See the details of the config below. Find the full documentation here (opens in a new tab). With this config, Prometheus uses prom_metrics_service_discovery.json provided by Ray (opens in a new tab) to dynamically find the endpoints to scrape, which ray auto-generates and updates.

# Prometheus config file
 
# my global config
global:
  scrape_interval: 2s
  evaluation_interval: 2s
 
# Scrape from Ray.
scrape_configs:
  - job_name: "ray"
    file_sd_configs:
      - files:
          - "/tmp/ray/prom_metrics_service_discovery.json"

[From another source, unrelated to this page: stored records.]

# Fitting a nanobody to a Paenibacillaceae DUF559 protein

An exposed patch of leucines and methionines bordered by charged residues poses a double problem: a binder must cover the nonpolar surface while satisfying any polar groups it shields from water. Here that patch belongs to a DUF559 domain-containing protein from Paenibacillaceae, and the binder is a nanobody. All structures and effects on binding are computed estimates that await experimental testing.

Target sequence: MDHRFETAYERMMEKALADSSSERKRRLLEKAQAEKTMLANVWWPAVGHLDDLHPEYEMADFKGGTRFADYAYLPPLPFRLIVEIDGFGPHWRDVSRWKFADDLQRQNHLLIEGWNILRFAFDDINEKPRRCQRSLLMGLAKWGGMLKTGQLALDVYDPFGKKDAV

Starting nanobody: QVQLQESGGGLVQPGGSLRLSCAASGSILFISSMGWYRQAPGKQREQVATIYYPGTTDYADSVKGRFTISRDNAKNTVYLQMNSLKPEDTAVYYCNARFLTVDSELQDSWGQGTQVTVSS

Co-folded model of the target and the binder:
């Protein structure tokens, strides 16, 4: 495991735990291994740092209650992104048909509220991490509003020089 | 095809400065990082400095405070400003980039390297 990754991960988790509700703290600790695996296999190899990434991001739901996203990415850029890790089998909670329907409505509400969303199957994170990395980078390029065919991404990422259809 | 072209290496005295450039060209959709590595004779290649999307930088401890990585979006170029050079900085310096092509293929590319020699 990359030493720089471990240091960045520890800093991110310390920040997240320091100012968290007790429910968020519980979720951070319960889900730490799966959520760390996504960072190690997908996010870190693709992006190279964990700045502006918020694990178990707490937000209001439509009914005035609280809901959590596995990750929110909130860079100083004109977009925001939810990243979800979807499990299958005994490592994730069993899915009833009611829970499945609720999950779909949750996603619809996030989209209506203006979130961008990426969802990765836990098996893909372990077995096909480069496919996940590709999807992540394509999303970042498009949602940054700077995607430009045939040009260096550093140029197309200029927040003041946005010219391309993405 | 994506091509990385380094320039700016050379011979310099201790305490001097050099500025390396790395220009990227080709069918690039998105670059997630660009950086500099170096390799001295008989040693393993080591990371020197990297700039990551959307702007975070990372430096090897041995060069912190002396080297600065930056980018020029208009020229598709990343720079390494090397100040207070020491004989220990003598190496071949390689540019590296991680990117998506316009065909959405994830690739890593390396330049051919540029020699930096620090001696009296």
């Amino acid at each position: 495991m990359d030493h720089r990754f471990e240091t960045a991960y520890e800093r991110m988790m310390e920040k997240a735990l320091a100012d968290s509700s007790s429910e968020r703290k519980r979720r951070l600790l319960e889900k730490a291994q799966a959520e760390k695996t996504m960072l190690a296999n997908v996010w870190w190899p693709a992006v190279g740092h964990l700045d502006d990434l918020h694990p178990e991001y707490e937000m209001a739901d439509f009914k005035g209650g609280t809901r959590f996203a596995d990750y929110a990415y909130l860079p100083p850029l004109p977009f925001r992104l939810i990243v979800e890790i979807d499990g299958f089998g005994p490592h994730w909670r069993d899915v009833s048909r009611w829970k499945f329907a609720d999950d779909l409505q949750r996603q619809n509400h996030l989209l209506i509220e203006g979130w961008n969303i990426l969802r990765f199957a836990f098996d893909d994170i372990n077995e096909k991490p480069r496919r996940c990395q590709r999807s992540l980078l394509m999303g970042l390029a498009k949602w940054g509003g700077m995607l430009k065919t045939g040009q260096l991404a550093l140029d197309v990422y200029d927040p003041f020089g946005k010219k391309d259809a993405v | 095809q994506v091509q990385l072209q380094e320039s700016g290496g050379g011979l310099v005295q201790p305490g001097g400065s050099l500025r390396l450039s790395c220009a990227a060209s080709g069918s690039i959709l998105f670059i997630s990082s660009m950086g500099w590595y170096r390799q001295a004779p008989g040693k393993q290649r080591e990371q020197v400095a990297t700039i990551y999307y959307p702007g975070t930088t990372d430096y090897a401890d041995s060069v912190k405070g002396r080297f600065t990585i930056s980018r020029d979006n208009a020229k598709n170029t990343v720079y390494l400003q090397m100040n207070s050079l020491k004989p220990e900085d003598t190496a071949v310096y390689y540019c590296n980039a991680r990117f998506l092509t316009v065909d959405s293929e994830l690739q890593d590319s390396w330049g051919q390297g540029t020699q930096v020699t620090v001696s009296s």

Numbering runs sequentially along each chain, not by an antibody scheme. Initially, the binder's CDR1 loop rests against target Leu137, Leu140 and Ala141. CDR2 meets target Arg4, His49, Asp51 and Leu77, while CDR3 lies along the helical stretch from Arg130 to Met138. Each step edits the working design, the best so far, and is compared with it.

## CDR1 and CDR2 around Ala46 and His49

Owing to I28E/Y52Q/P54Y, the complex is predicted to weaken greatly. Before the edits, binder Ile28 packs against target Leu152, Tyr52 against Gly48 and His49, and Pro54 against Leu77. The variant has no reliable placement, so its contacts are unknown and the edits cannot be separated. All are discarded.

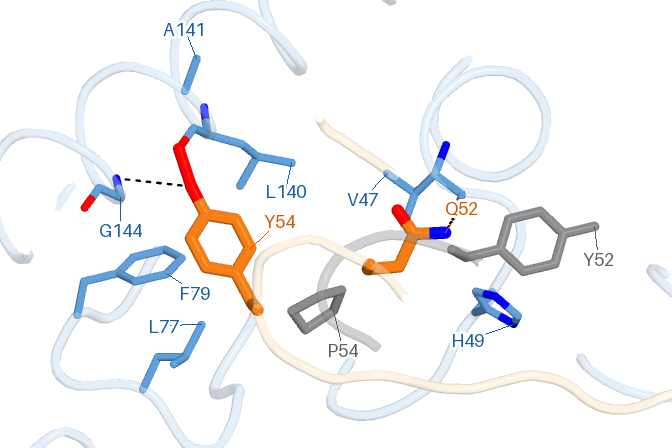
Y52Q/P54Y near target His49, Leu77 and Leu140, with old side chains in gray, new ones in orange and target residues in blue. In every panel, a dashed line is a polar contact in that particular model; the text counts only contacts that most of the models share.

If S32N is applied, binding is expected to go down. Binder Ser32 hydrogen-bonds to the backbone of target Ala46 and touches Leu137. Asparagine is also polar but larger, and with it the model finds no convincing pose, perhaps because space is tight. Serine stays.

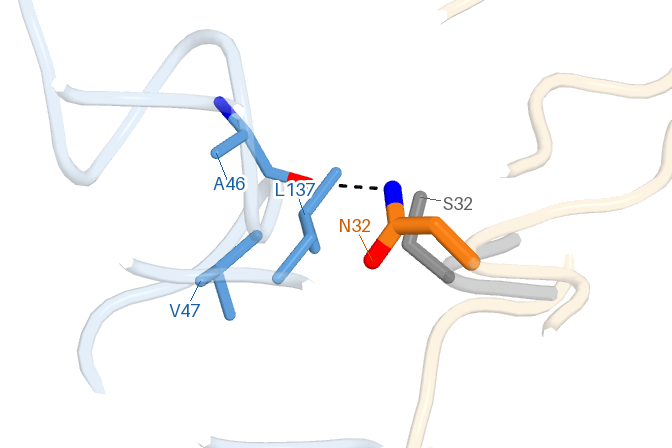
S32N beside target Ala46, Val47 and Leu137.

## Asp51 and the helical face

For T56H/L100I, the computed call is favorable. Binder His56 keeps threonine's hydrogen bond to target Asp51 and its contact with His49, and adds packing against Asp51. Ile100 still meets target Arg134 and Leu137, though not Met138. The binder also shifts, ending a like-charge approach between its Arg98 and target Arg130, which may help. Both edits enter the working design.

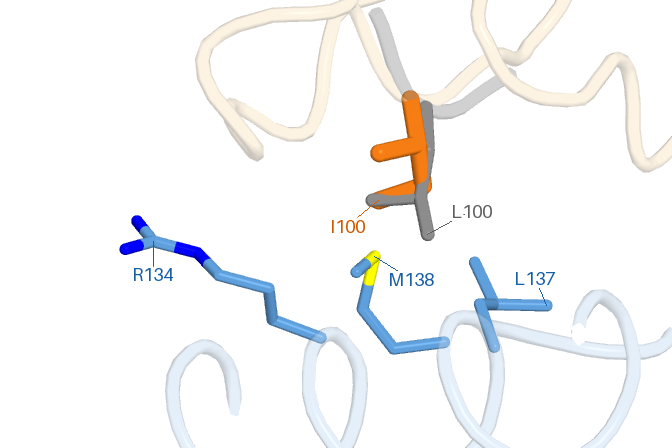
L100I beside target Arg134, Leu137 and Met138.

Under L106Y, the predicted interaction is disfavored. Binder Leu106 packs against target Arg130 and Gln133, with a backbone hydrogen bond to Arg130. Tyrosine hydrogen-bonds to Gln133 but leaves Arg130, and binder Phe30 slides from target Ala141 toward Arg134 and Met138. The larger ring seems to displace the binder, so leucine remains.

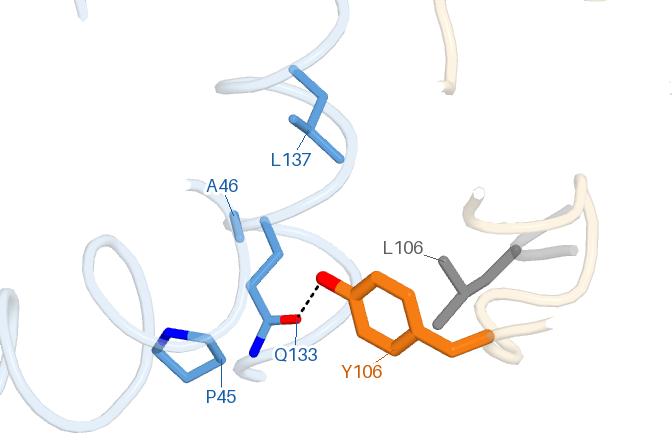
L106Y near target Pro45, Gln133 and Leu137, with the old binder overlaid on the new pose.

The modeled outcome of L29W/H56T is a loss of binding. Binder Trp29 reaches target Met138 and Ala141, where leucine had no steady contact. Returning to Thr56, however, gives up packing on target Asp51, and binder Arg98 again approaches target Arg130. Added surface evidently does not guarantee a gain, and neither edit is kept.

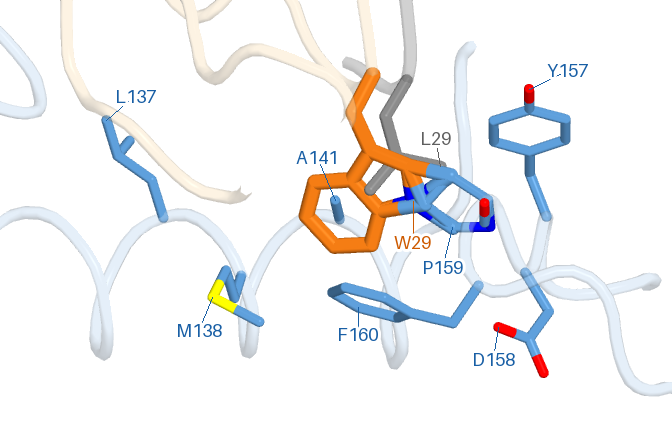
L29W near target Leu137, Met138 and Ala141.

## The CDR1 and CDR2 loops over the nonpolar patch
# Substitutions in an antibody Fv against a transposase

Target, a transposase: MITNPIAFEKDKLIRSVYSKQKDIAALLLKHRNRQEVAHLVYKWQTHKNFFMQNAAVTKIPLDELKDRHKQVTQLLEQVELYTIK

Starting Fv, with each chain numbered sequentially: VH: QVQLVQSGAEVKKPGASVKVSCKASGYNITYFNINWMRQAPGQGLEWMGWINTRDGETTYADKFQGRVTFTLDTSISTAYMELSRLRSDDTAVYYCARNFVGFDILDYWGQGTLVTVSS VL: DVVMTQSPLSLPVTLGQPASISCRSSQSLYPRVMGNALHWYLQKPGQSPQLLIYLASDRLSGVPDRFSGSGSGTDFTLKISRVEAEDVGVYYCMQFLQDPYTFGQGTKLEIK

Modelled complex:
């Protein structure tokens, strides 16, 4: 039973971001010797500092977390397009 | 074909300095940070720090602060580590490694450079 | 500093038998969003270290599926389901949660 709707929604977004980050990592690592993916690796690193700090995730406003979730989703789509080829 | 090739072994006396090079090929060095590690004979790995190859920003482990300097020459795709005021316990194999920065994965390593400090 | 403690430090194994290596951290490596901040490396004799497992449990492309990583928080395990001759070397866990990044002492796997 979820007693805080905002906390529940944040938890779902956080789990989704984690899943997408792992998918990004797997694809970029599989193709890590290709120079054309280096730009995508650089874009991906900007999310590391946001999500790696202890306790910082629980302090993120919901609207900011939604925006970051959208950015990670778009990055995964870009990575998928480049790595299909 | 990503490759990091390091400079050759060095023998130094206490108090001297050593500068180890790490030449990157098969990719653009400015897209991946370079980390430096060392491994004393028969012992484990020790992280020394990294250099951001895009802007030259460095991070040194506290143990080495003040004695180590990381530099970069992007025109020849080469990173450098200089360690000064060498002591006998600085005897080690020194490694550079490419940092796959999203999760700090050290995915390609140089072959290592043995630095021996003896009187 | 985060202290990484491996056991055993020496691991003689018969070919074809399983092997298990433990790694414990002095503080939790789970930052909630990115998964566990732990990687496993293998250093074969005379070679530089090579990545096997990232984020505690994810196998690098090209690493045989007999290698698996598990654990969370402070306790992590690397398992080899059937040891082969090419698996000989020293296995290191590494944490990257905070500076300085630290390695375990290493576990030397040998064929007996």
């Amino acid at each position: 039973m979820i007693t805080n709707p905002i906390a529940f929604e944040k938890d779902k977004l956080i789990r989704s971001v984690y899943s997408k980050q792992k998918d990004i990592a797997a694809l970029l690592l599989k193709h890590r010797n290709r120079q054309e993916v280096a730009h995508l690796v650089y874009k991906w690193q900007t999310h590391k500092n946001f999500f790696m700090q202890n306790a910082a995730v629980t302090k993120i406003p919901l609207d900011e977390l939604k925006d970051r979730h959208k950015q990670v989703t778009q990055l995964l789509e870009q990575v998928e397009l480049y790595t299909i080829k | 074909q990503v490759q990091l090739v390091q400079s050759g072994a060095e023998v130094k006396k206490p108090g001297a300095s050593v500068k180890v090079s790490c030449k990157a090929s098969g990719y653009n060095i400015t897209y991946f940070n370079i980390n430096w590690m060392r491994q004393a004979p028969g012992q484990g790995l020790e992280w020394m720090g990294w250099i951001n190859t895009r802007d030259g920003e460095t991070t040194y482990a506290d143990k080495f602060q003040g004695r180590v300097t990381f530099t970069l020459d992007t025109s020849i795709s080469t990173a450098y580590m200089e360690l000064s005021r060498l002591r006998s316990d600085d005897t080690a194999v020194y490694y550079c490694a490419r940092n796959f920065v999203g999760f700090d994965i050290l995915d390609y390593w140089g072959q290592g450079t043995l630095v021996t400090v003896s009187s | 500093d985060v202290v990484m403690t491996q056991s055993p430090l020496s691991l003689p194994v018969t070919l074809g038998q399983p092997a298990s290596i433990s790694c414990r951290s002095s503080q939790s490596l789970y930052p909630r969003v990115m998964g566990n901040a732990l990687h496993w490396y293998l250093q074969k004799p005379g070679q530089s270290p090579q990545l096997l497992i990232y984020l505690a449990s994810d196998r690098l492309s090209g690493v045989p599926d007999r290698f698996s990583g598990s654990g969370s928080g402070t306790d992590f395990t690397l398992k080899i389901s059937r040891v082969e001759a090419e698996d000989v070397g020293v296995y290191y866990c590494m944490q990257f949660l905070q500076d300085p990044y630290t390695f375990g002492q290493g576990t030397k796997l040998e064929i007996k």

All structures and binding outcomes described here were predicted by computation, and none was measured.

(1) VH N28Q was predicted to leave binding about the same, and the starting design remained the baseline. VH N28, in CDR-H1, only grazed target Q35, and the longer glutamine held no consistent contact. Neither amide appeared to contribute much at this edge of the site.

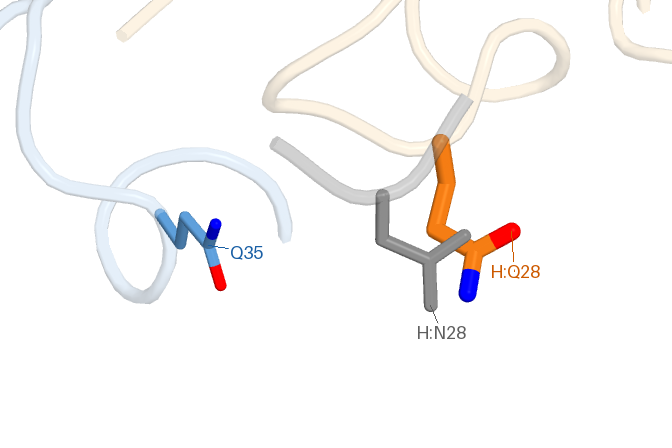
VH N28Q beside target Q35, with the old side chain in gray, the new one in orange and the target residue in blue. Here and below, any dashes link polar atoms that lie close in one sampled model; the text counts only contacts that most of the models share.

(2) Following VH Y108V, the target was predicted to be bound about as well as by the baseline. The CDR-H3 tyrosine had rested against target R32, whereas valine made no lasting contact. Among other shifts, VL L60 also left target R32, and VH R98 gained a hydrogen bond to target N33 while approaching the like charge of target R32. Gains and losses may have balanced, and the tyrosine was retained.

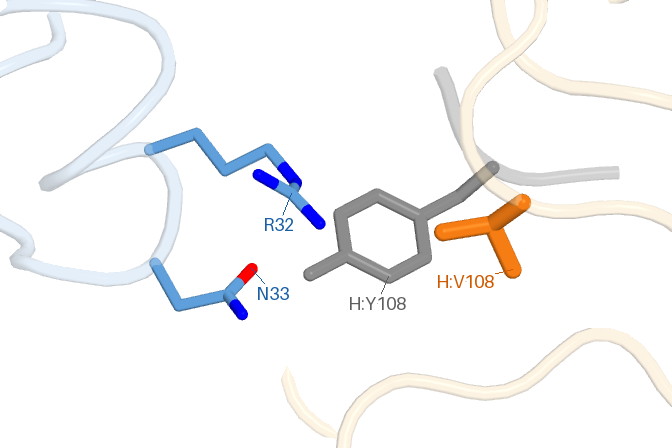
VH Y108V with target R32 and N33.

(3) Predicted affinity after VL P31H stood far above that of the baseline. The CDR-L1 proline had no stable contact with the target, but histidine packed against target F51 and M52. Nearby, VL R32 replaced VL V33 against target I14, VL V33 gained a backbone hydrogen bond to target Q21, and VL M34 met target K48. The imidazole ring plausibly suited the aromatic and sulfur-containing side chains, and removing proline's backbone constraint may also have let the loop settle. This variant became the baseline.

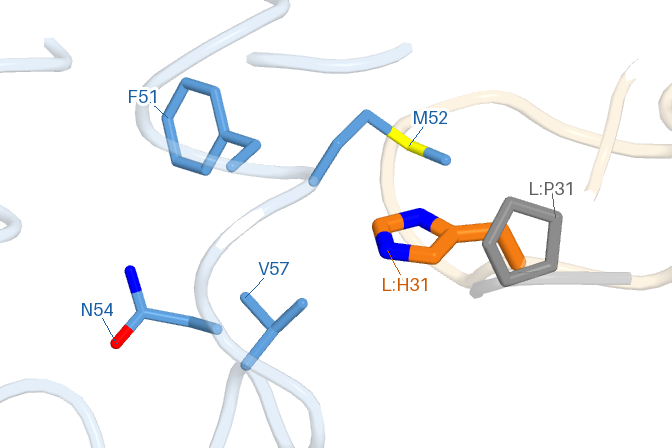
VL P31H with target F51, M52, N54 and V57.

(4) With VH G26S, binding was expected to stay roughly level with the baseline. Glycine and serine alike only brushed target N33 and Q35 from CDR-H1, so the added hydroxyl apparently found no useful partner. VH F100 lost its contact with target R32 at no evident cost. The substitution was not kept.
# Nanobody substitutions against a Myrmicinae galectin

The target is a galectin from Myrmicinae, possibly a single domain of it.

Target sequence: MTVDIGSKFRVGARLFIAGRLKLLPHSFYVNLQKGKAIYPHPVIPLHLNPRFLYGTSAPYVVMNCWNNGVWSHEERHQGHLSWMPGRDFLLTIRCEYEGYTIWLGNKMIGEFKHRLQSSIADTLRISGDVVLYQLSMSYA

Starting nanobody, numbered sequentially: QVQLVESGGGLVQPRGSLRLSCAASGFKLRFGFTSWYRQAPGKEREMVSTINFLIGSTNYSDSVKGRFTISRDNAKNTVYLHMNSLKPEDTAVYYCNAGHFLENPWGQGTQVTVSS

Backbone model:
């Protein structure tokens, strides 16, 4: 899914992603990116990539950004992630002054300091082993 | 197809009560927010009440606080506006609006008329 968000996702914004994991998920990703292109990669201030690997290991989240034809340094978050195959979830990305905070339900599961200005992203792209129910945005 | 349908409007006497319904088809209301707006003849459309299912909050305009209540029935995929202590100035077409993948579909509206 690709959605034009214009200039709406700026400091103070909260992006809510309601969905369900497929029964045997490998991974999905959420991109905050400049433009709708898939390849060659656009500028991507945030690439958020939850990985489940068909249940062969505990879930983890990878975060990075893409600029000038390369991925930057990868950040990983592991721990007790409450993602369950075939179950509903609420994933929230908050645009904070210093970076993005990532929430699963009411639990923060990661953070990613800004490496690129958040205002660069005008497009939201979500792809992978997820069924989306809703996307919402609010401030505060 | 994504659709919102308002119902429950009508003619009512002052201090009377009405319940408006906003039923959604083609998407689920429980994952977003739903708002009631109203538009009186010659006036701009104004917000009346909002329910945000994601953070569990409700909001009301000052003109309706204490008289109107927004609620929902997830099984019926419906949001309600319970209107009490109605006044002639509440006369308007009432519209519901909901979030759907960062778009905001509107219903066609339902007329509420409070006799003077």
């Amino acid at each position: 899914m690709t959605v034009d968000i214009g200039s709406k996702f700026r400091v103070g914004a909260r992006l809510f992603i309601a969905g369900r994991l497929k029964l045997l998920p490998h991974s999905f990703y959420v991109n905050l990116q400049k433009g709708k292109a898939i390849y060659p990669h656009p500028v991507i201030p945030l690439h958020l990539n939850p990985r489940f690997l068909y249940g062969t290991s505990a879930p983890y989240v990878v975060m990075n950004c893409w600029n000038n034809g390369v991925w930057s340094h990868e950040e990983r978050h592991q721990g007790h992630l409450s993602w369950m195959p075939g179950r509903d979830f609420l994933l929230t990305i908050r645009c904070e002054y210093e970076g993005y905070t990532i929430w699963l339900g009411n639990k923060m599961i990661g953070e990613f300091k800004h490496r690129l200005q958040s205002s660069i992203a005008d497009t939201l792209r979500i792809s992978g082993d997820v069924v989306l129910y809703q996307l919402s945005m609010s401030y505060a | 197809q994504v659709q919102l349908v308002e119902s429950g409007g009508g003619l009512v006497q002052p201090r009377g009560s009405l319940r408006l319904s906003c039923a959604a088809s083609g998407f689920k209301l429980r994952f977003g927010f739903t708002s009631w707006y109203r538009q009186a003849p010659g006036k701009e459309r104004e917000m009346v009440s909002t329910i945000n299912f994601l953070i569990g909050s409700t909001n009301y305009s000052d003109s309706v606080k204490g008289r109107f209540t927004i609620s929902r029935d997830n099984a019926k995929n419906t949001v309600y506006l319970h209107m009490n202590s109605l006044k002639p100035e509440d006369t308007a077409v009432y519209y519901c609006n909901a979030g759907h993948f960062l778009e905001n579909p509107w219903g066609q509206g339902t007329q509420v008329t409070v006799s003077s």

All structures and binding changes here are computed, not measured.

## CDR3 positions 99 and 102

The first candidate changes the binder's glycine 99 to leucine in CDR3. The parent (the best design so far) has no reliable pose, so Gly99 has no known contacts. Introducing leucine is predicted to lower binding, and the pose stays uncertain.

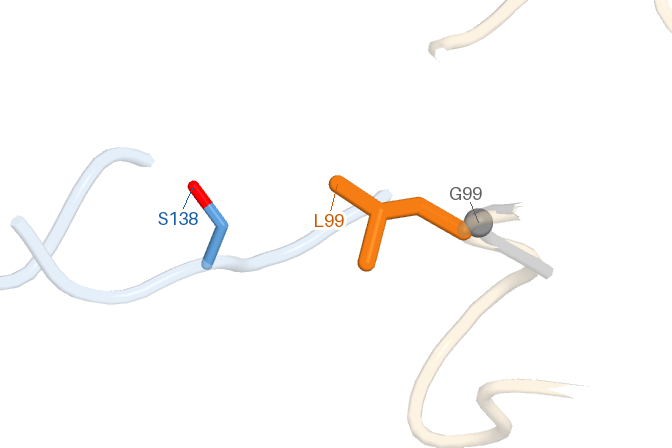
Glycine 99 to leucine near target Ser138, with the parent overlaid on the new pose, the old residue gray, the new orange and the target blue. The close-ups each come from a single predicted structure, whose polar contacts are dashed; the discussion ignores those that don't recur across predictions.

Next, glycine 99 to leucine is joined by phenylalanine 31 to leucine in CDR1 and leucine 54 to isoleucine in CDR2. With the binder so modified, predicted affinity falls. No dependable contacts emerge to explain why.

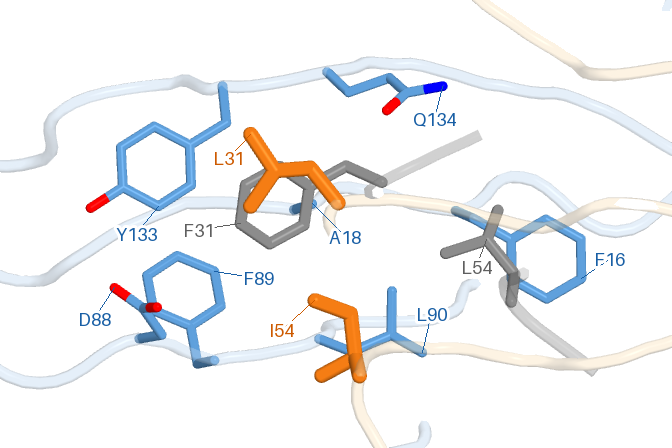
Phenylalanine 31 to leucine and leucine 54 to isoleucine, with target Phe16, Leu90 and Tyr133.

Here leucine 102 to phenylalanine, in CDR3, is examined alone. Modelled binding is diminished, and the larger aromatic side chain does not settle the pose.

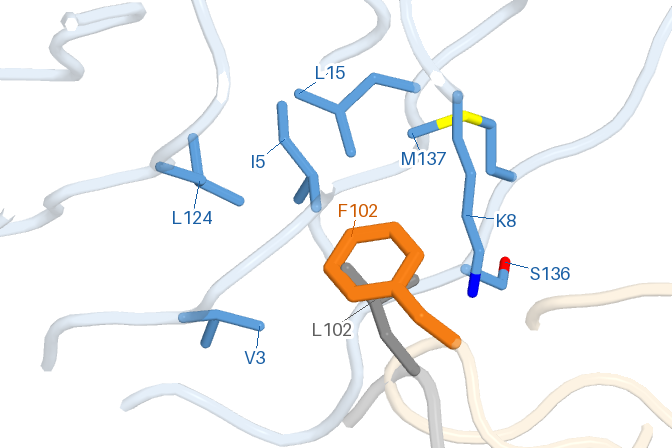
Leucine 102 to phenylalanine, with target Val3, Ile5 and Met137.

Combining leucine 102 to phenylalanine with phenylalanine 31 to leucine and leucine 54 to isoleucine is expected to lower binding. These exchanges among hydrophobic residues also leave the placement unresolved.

I ended up using the following to get it working cause of some issues on windows:

cp -r C:/Users/Shav/AppData/Local/Temp/ray/prom_metrics_service_discovery.json .
./prometheus.exe --config.file=prometheus.yml

This starts Prometheus with a ray configuration and exposes it on port 9090.

Setting up Grafana

I faced similar issues Creating a new Grafana server with the provided dashboards. The docs say to run:

./bin/grafana-server --config /tmp/ray/session_latest/metrics/grafana/grafana.ini web

But what worked for me was:

CWD=$(pwd)
cd /tmp/ray
# Get the latest folder
FOLDER=$(ls -td */ | head -1)
cd $FOLDER/metrics/grafana/
# replace "provisioning = ..." with "provisioning = "C:/Users/Shav/AppData/Local/Temp/ray/$FOLDER/metrics/grafana/provisioning"
sed -i 's#provisioning = .*#provisioning = "C:/Users/Shav/AppData/Local/Temp/ray/'$FOLDER'/metrics/grafana/provisioning"#' grafana.ini
cat grafana.ini
# Back to CWD
cd $CWD/grafana/
./bin/grafana-server --config C:/Users/Shav/AppData/Local/Temp/ray/$FOLDER/metrics/grafana/grafana.ini web

To run Grafana on port 3000. You can then access Grafana at http://localhost:3000 and login with the default credentials admin:admin. See the default dashboard in Grafana:

Grafana Dashboard

The same metric graphs are accessible in Ray Dashboard after you integrate Grafana with Ray Dashboard.

Ray Dashboard UI

The Ray Dashboard (opens in a new tab) offers a built-in mechanism for viewing the state of cluster resources, time series (opens in a new tab) metrics, and other features at a glance. Information made available via the terminal with the State API is also available to view in the Dashboard UI.

Ray Dashboard UI

The overview page of the dashboard offers live monitoring and quick links to common views such as metrics, nodes, jobs, and events related to Ray job submission APIs (opens in a new tab) and the Ray autoscaler (opens in a new tab). Along the top navigation bar, you will find five viewing displays:

  1. Jobs - View the status and logs of Ray jobs (opens in a new tab).
  2. Cluster - View state, resource utilization, and logs for each node and worker.
  3. Actors - View information about the actors that have existed on the Ray cluster.
  4. Metrics - View time series metrics that automatically refresh every 15 seconds; requires Prometheus (opens in a new tab) and Grafana (opens in a new tab) running for your cluster.
  5. Logs - View all logs, organized by node and file name; supports filter and search.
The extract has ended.